## Aim of the exercise
When you reach the line containing "## Round 2: Heavy-chain T100R and L101D" in the entries below, start writing out each line exactly, and stop after the line containing "## Round 3: Heavy-chain G56L".

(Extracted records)
◆ ◆ ◆ ◆ ◆
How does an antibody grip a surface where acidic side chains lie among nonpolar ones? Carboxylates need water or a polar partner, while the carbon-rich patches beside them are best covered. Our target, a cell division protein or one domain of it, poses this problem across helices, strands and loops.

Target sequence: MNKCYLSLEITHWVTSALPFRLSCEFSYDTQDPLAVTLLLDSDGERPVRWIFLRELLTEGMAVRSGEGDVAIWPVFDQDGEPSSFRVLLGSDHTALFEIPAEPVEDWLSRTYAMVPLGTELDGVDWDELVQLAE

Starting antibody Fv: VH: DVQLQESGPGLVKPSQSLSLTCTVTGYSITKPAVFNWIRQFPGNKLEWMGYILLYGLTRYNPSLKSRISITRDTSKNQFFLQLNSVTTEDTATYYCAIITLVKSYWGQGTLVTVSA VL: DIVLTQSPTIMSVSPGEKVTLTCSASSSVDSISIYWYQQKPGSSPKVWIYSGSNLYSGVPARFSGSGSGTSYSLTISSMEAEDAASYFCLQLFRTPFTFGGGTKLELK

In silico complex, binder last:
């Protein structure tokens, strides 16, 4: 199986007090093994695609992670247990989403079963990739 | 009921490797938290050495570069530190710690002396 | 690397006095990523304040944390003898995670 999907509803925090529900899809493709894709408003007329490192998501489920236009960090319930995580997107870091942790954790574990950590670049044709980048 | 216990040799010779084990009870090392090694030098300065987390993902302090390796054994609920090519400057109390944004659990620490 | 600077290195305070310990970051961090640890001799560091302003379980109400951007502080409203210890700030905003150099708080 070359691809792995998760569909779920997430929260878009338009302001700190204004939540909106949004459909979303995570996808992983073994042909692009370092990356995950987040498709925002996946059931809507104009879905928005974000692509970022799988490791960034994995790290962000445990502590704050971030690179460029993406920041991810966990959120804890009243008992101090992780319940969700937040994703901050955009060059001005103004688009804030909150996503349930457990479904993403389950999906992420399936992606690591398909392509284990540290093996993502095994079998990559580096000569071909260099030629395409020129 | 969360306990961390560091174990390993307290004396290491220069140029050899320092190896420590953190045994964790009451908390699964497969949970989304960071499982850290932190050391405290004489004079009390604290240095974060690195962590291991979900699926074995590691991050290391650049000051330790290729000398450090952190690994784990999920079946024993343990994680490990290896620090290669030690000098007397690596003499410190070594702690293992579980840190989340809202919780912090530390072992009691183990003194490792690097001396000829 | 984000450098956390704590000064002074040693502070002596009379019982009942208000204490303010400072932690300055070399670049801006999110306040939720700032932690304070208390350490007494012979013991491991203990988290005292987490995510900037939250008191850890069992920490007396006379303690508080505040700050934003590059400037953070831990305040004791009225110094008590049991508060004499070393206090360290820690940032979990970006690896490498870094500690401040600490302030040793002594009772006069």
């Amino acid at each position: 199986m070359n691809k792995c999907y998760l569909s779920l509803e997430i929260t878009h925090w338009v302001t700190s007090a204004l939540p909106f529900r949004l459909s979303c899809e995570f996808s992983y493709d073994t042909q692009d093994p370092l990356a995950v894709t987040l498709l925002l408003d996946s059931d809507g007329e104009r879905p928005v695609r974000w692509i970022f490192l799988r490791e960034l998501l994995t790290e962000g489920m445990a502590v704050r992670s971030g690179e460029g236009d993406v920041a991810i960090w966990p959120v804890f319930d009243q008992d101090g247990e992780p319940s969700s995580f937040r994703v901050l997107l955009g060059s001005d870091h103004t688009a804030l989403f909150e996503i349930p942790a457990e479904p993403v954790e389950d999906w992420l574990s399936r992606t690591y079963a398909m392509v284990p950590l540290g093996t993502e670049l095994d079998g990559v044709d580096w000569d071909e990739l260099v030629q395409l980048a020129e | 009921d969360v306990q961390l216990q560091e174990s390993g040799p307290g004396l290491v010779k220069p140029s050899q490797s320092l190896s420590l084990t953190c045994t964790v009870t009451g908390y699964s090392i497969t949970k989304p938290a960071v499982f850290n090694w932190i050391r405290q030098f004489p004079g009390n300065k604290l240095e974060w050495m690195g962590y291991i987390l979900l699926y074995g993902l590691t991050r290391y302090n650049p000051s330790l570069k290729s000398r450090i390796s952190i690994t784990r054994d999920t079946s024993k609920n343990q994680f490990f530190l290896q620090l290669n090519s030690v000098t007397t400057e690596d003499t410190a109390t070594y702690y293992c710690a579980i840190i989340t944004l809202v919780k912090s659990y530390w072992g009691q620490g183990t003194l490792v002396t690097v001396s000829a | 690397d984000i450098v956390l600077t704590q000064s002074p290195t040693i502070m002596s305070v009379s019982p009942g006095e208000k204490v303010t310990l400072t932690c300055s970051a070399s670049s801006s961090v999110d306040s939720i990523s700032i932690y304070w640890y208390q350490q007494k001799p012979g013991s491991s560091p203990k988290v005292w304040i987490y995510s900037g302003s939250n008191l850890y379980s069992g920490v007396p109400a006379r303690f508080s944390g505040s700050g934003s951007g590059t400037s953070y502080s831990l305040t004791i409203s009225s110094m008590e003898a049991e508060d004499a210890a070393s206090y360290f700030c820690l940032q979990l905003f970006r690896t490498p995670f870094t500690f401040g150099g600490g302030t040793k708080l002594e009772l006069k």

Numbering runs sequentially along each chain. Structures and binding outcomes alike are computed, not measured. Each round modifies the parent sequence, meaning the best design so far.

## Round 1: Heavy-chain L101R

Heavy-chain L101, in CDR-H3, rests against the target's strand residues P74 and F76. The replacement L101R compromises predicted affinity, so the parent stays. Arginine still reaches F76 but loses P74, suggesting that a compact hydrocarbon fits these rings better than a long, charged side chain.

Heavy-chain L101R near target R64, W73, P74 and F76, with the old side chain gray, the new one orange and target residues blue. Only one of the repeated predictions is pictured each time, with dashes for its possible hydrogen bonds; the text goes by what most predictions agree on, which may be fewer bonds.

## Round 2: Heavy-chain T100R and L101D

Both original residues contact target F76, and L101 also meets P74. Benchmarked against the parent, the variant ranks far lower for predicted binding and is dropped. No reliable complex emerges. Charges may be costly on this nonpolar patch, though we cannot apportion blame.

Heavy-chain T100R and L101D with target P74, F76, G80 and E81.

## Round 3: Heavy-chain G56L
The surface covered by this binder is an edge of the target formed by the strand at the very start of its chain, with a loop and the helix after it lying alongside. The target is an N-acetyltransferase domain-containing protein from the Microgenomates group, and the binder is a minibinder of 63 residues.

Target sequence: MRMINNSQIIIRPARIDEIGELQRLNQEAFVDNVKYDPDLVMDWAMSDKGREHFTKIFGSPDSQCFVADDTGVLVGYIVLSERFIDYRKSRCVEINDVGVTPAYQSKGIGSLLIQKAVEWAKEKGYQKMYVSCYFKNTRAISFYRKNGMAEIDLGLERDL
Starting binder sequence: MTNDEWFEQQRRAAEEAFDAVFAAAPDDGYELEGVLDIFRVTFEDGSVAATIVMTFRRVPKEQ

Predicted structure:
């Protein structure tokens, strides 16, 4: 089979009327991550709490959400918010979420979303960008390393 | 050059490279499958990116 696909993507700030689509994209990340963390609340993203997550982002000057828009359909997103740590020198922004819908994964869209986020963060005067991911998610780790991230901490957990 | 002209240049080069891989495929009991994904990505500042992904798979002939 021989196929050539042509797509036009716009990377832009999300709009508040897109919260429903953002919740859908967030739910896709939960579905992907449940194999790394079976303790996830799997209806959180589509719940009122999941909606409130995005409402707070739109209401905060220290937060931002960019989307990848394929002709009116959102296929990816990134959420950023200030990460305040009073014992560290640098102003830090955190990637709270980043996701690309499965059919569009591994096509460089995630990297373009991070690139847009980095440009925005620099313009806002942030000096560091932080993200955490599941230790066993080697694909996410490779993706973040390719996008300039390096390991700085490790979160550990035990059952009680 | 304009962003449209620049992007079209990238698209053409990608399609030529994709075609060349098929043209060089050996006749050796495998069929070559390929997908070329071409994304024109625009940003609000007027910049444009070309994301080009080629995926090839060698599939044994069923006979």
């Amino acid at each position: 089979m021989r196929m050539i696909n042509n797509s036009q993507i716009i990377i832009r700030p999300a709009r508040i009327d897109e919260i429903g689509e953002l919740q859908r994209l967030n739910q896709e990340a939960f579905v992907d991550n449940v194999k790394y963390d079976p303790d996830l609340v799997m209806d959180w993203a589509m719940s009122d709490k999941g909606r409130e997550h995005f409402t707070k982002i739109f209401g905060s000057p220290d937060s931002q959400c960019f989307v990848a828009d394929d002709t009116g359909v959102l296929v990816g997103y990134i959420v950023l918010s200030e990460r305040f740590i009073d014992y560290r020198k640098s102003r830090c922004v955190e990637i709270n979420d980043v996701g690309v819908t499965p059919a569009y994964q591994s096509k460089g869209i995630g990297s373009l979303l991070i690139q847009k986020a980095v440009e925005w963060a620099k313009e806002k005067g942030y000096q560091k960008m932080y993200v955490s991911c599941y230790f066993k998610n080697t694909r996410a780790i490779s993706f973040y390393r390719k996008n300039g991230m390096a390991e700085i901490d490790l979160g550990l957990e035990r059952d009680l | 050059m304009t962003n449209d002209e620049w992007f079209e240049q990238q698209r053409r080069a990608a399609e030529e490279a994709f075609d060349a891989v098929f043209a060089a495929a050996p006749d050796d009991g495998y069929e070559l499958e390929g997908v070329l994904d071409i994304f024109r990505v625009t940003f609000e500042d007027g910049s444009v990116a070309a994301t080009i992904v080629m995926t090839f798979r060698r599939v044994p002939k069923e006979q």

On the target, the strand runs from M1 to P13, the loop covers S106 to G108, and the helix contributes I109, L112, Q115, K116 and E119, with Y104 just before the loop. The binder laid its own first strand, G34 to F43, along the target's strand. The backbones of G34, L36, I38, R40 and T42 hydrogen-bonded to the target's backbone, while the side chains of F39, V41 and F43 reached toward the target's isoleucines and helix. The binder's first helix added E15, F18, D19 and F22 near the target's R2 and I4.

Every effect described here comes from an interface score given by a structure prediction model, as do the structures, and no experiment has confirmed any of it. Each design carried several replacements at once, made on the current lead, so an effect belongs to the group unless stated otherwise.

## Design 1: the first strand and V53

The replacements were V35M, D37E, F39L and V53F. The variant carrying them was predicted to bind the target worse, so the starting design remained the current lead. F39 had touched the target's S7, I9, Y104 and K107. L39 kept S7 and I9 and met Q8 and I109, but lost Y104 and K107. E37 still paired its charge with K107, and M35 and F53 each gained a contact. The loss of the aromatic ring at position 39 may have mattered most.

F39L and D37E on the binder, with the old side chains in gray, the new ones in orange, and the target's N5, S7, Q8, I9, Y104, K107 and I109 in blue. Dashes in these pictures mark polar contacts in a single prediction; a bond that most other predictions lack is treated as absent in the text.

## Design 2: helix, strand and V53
◆ ◆ ◆ ◆ ◆
## Solution for this exercise
## Round 2: Heavy-chain T100R and L101D

Both original residues contact target F76, and L101 also meets P74. Benchmarked against the parent, the variant ranks far lower for predicted binding and is dropped. No reliable complex emerges. Charges may be costly on this nonpolar patch, though we cannot apportion blame.

Heavy-chain T100R and L101D with target P74, F76, G80 and E81.

## Round 3: Heavy-chain G56L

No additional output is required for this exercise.